Sometimes equipment fails to meet specification due to some particularly difficult parameter to achieve or perhaps something unexpected happens at an extreme end of the operating temperature range. FCL has experience of successfully finding and clearing many challenging faults such as these. A very good understanding of the product is required: how it operates and was designed together with fully utilising the test equipment available, sometimes using unusual techniques.
In one example a frequency synthesizer was loosing lock randomly at low temperatures. Some painstaking investigations showed that the associated voltage controlled oscillator (VCO) was coming to the end of its range prematurely. An examination of the design documents and bill of materials yielded details of the components used. Some further research into their characteristics revealed that some had inadequate high frequency performance. These were replaced with correctly specified ones which enabled the VCO to work within specification. The problem centered on the core materials used for some inductors which were magnetic (μr>1;) and not air-cored (μr=1;) types. The magnetic properties of many materials vary significantly over temperature and this was no exception.

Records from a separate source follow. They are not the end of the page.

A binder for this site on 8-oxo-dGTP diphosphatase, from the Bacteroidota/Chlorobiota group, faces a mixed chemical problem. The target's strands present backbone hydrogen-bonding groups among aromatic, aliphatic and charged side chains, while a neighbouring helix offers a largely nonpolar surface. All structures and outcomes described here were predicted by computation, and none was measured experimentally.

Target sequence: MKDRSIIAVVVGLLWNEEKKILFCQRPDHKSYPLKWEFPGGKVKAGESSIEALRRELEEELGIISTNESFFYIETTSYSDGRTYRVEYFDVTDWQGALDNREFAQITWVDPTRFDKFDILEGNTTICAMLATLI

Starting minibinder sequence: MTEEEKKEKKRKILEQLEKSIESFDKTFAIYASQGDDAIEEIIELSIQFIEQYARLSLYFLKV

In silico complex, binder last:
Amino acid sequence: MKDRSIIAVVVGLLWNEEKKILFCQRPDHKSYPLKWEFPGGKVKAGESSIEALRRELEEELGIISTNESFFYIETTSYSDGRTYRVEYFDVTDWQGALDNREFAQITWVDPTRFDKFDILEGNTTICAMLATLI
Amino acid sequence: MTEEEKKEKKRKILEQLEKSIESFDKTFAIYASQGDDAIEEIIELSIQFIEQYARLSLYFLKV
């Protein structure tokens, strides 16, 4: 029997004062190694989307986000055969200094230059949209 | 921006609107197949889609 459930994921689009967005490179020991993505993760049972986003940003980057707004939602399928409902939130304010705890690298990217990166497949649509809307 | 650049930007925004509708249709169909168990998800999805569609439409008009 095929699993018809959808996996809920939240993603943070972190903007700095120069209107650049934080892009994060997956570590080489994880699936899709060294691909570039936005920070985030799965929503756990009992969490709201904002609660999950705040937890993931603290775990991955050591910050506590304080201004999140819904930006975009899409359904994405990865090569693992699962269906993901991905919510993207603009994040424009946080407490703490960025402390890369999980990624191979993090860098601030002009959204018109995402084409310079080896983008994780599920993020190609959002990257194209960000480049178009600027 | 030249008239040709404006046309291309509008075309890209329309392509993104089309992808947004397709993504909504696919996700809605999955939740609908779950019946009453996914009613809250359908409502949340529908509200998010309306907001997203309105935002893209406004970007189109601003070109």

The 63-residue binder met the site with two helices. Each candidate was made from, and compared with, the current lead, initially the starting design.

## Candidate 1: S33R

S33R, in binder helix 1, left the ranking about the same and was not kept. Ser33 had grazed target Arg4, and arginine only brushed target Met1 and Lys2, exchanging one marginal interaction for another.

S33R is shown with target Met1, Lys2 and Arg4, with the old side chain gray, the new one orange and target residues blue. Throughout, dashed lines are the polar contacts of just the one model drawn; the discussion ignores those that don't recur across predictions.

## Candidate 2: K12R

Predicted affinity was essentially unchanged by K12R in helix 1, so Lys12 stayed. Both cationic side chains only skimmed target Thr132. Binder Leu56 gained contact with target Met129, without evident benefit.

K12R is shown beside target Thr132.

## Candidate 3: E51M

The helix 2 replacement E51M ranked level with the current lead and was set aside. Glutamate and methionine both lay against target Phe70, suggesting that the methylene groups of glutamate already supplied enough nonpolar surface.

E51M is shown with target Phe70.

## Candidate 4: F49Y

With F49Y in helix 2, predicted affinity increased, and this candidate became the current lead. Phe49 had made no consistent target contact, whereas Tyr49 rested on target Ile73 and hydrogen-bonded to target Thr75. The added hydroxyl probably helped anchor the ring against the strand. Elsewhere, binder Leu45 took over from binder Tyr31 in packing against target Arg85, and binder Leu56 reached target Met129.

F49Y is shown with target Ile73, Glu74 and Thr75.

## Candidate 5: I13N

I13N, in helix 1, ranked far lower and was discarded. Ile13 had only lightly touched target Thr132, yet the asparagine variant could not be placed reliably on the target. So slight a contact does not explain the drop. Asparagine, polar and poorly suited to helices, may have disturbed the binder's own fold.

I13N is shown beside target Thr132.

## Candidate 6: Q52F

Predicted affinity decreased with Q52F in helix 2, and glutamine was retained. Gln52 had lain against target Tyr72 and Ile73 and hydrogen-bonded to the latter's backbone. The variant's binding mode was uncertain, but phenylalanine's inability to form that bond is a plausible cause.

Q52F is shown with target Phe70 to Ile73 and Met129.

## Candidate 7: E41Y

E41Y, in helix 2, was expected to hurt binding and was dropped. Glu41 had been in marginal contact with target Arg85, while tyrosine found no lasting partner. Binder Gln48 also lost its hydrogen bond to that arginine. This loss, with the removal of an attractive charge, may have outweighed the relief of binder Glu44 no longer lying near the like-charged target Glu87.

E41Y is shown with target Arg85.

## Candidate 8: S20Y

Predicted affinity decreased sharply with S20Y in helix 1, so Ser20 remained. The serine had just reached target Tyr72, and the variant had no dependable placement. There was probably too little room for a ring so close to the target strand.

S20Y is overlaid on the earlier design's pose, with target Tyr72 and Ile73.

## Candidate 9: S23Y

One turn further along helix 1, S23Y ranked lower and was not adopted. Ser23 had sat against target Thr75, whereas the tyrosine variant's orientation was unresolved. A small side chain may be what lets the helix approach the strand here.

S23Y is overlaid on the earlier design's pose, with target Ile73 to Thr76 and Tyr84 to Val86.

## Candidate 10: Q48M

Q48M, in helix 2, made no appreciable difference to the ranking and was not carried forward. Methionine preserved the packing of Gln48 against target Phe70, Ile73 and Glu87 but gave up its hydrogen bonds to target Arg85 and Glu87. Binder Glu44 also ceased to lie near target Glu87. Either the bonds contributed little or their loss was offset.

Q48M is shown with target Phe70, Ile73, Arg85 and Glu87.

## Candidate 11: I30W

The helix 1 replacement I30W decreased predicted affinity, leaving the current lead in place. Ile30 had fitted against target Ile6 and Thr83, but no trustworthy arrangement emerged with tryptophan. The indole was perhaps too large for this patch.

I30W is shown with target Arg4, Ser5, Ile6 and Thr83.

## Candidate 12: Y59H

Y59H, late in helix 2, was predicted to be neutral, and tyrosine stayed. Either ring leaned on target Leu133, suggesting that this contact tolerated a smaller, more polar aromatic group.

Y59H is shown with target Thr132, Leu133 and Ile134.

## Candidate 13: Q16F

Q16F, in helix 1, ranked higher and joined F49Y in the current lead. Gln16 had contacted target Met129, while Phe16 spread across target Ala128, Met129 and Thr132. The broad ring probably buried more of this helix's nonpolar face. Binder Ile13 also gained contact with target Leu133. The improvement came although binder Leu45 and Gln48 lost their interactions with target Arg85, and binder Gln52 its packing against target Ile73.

One product that FCL investigated, designed for operation in an external environment in the UK, was failing due to overheating at several of the customer's sites. Internal power dissipation was quite modest and convective cooling was thought to be adequate for external use in the UK based on yearly air temperature statistics. However further investigations revealed that insufficient margin had been allowed specifically for solar radiation (infrared) heating, previously not thought to be of particular concern in this relatively cool climate. FCL quantified the level of solar heating expected by application of the Stefan Boltzmann 'fourth power' radiation law after making allowances for the surface emissivity, infrared spectral density, atmospheric absorption and integrated daily solar power flux. A representative unit was tested in the laboratory using solar lamps suitably orientated and calibrated for infrared content. The effects of solar radiation were found to amount to several hundreds of watts equivalent heating power thus confirming the cause of the overheating. Several recommendations were made for ways of mitigating the effects.